### The existence or inexistence of a maximal element

Have you ever wondered why the real number line does not have a maximal element?
Take $\Bbb{R}$. Define an element $\alpha$. Declare that $\alpha$ is greater than any element in in $\Bbb{R}$. Can we do that? Surely! We’re defining it thus. In fact, $\alpha$ does not even have to be a real number! It can just be some mysterious object that we declare to be greater than every real number. Note that $\alpha$ is greater than real number, but it is not the maximal element of $\Bbb{R}$, as for that it will have to be a part of $\Bbb{R}$. Why can’t $\alpha$ be a part of $\Bbb{R}$? We’ll see in the next paragraph.

However, it is when we assert that $\alpha$ has to be a real number that we begin to face problems. If $\alpha$ is a real number, then so is $\alpha+1$. Thereby, we reach a contradiction, showing that no real number can exist which is greater than all other real numbers.

Another approach is to take the sum of all real numbers.

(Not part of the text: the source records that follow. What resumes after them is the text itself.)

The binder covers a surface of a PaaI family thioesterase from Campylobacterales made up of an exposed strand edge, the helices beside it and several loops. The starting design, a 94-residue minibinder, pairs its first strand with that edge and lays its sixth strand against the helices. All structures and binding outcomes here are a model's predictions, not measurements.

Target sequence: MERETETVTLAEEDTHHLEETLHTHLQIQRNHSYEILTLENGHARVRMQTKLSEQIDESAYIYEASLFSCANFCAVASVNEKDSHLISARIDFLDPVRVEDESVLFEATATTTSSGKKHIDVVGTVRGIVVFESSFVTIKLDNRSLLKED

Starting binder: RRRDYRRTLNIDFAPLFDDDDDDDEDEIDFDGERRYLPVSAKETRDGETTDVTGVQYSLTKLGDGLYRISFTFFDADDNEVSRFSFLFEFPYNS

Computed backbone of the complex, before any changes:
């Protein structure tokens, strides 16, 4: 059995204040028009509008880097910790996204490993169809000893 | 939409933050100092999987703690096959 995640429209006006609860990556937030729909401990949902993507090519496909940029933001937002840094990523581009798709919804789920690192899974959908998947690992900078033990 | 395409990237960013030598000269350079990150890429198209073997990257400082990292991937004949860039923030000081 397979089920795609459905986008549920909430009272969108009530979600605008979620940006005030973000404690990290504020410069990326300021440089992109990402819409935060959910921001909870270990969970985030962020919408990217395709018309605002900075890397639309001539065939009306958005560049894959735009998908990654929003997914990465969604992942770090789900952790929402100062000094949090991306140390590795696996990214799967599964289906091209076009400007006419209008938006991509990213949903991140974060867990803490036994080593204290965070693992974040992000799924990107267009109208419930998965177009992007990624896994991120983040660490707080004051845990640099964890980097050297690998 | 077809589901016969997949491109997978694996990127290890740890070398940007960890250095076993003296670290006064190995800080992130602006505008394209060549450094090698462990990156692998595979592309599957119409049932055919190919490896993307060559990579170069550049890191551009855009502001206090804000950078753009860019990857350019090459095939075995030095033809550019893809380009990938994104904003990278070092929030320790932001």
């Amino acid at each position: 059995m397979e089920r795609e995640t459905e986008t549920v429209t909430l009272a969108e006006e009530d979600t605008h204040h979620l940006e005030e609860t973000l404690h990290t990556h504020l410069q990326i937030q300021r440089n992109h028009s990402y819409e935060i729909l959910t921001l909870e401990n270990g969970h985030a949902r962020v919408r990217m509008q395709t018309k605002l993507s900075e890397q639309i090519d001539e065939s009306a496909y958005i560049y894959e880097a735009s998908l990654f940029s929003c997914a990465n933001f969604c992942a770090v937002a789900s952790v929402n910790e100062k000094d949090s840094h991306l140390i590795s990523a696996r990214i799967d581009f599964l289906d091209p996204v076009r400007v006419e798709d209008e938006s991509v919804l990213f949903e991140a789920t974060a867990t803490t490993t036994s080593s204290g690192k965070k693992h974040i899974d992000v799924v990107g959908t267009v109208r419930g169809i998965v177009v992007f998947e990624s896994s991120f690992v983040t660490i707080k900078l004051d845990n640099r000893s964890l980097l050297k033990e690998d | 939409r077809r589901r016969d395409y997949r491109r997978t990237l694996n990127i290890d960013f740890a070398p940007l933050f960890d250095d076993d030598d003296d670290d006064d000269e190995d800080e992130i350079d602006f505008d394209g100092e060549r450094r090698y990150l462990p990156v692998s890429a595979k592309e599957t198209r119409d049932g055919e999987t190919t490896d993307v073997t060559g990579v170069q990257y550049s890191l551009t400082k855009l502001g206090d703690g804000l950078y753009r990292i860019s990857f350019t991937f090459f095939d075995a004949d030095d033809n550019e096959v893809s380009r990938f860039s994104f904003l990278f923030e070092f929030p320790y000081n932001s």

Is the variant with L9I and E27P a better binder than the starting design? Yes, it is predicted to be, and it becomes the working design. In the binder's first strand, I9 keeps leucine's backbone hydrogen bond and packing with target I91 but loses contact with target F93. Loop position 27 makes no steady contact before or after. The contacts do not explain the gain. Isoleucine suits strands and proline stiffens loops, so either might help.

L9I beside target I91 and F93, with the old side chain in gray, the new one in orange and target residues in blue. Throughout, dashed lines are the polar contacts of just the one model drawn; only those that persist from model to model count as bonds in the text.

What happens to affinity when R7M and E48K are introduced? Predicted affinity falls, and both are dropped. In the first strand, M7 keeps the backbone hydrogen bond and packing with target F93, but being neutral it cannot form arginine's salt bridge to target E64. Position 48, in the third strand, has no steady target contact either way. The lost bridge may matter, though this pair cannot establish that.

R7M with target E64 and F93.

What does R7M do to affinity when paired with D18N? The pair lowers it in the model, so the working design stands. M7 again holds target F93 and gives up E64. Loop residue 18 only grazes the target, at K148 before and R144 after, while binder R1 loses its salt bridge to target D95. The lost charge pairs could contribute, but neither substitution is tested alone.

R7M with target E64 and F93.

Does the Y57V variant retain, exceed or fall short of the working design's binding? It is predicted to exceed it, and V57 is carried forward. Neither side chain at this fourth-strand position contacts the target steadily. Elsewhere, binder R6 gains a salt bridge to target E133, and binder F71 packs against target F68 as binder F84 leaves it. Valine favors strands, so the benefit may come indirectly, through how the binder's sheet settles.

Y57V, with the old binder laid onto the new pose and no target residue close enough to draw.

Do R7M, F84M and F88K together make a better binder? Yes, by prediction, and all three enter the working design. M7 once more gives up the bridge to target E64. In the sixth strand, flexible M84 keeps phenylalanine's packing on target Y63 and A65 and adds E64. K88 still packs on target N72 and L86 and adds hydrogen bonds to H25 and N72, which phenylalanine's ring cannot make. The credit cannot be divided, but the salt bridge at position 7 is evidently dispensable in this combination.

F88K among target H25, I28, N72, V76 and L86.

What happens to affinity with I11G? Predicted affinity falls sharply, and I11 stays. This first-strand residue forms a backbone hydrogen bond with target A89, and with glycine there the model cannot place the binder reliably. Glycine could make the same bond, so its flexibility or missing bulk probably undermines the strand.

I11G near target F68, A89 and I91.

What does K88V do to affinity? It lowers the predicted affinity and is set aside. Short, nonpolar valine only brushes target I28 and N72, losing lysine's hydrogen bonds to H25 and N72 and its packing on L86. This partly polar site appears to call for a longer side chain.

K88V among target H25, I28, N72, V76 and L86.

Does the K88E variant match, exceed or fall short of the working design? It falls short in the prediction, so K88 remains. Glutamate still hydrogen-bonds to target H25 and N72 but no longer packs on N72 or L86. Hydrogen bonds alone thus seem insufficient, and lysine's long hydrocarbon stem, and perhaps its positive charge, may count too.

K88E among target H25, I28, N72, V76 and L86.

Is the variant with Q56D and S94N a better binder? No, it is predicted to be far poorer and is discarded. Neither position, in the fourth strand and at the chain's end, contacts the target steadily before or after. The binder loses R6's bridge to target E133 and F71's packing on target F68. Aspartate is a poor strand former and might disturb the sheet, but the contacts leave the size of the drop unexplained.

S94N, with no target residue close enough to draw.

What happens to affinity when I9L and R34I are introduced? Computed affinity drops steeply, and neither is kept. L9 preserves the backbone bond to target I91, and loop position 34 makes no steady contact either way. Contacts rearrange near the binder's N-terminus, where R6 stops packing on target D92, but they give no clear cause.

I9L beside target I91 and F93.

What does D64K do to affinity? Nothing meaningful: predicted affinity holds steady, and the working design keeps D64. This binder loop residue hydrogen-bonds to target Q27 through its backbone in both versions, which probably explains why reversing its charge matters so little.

Let that sum be $\mathfrak{S}$, which is greater than any one real number. However, as the sum of real numbers is a real number by axiom ($\Bbb{R}$ is a field), $\mathfrak{S}$ is also a real number, which is smaller than the real number $\mathfrak{S}+1$. If we did not have the axiom that the sum of real numbers should be a real number, then we’d be able to create a number greater than all real numbers. The same argument would work if we were to multiply all real numbers.

Now I’d like to draw your attention to the proof of the fact that every ring must have a maximal ideal, as given on pg. 4 of the book “Commutative Algebra” by Atiyah-Macdonald. The gist of the proof is: take every ideal which is a proper subset of the ring, and find its union. This union is the maximal ideal.

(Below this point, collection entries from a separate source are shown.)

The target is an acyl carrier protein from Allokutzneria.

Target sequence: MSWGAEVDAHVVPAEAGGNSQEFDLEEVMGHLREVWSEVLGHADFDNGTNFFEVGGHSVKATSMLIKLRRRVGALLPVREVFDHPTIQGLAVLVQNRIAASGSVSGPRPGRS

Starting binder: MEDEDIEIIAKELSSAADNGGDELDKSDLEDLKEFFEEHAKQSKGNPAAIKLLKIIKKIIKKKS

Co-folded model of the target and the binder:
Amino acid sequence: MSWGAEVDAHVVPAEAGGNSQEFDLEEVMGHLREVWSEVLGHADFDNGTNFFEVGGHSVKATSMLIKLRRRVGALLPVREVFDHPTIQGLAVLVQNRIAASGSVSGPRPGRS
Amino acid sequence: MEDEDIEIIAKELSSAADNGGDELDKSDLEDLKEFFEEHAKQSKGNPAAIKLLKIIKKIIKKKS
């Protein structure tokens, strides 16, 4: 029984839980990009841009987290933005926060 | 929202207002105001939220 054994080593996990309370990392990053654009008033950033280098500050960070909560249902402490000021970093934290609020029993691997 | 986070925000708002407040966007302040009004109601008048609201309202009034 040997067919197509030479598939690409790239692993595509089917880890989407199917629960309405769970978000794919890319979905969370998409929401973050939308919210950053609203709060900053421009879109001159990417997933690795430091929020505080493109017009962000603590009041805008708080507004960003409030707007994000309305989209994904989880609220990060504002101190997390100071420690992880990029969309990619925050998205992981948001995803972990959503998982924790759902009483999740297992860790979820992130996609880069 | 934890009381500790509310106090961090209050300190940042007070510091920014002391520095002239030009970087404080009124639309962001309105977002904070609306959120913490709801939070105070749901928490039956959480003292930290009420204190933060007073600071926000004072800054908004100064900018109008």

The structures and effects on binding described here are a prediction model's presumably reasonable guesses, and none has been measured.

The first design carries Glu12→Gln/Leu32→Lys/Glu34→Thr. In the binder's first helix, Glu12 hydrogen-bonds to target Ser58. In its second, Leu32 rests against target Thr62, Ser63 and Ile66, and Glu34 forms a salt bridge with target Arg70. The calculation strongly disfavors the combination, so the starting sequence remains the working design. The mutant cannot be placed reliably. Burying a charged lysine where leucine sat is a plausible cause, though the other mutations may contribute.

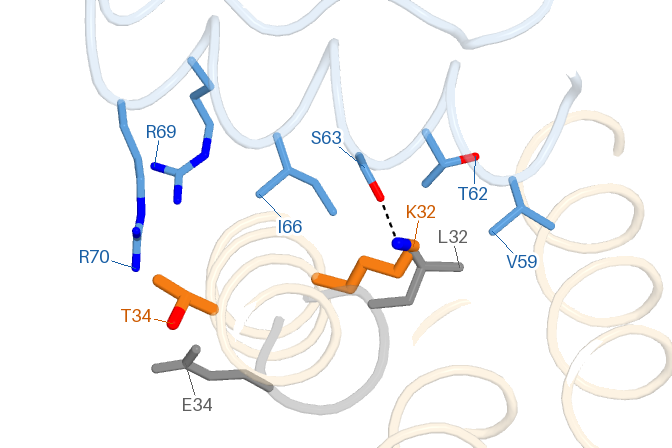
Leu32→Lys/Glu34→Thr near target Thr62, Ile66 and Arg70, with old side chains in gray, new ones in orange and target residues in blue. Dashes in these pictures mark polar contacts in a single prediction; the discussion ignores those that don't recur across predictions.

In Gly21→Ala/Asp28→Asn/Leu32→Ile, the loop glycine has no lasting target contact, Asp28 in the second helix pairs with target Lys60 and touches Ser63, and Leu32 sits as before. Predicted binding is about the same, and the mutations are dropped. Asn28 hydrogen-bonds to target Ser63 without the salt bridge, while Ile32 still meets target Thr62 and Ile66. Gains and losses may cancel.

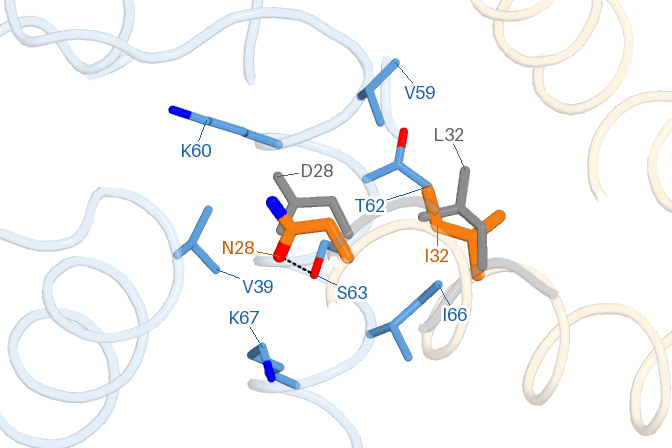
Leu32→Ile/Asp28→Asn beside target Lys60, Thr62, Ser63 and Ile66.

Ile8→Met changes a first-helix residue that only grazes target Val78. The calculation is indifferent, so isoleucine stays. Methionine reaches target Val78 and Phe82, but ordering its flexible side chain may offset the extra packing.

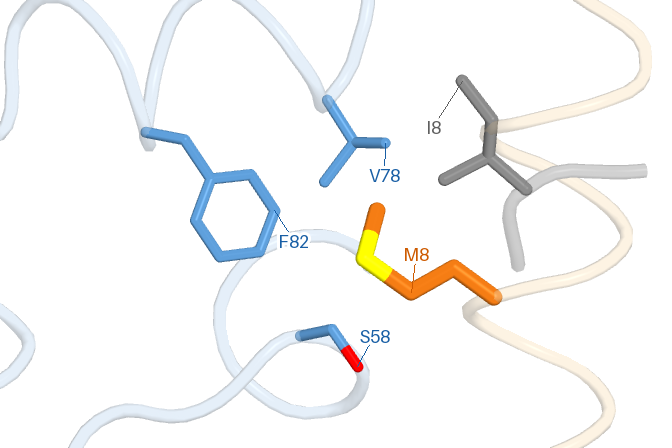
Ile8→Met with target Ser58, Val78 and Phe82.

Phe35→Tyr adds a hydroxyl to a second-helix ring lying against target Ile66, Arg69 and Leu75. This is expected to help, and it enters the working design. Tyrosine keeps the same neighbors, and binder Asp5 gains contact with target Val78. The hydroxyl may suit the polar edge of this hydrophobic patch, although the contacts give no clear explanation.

Why this proof works is that we wouldn’t know which element to add to make the ideal bigger. If we could construct a bigger ideal for any ideal we choose, we can prove that no maximal ideal exists. But whatever element we choose to add to the previous ideal, we have no reason to suspect that that element does not already exist in it.

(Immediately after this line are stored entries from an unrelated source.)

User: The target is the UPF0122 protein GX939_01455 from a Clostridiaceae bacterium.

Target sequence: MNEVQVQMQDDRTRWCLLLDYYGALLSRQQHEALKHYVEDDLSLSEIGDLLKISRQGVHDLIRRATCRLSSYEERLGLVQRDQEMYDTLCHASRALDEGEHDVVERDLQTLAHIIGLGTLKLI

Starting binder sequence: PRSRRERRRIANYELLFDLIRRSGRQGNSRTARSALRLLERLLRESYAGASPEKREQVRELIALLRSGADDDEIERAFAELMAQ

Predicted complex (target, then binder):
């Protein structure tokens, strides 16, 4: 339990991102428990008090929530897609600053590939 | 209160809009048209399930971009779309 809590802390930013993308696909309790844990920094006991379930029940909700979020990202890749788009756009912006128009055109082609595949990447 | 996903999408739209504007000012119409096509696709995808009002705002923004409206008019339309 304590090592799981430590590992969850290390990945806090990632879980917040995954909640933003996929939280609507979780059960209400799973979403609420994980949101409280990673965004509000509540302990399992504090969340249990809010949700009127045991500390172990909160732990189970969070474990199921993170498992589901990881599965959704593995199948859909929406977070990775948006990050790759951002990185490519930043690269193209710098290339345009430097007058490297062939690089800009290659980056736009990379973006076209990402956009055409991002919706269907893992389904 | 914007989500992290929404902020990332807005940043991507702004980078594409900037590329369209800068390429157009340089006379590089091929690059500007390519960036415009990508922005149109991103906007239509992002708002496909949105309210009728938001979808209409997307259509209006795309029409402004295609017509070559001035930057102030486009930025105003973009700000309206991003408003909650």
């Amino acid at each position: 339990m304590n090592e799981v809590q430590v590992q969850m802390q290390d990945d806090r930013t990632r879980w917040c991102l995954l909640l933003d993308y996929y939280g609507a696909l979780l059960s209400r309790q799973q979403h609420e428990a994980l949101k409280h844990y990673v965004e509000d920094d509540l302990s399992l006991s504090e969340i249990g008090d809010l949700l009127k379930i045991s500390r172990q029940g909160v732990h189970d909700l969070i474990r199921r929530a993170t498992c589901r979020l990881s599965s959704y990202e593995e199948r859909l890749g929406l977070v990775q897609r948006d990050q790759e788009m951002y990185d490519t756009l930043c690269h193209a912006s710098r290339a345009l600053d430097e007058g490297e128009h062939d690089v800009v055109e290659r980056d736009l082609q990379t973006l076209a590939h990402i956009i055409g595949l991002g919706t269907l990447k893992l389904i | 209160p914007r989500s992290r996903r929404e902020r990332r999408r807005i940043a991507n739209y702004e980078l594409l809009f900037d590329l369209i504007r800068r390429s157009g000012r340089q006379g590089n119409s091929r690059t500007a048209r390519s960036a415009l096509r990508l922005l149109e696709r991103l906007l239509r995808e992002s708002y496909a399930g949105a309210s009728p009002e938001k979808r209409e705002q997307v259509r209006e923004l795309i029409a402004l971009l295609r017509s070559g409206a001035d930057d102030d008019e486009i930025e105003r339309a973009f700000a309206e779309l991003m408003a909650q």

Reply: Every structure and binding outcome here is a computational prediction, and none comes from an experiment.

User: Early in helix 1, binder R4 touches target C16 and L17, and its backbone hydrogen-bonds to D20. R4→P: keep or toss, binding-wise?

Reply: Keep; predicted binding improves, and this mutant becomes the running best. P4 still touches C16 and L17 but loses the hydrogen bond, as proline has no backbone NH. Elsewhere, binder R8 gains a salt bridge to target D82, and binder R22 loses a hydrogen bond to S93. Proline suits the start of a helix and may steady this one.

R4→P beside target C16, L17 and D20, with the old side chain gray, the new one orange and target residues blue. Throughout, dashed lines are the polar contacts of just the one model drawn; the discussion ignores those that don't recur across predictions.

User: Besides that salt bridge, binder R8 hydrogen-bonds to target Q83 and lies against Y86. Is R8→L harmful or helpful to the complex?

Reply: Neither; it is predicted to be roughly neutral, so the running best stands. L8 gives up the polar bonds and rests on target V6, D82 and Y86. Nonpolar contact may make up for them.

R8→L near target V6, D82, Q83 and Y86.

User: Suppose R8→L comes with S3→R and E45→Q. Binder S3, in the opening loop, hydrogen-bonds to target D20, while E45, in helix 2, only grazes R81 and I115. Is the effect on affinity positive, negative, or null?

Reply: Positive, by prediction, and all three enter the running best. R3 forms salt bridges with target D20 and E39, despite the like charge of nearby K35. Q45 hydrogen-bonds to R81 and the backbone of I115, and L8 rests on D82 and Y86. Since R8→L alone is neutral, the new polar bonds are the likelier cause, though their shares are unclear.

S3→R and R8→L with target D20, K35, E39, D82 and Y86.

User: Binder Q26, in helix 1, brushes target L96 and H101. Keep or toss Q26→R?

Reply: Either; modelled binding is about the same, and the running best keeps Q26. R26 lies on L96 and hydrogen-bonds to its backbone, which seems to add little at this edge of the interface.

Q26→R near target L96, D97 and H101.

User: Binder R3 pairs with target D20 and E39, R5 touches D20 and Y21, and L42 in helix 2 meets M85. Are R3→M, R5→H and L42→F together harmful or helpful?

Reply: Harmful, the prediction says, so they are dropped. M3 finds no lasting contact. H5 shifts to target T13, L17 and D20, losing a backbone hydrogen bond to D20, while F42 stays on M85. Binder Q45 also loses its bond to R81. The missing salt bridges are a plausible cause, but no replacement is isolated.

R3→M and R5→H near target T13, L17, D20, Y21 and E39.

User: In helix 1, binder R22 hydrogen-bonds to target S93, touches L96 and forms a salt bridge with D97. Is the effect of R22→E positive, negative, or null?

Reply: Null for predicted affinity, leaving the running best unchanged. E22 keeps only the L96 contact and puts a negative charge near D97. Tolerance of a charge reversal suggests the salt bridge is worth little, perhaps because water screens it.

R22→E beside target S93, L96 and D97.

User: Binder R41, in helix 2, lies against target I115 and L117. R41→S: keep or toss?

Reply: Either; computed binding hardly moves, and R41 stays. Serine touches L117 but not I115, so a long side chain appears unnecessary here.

Let us generalize this argument. Let us take a set of elements, define an order between the elements, and then declare the existence of a maximal element which is part of the set. If we cannot prove that a bigger element exists, then there is no contradiction, and hence that element is indeed a maximal element of the set. This argument works if we were to prove that every ring has a maximal ideal, and does not if we were to prove that $\Bbb{R}$ has a maximal element.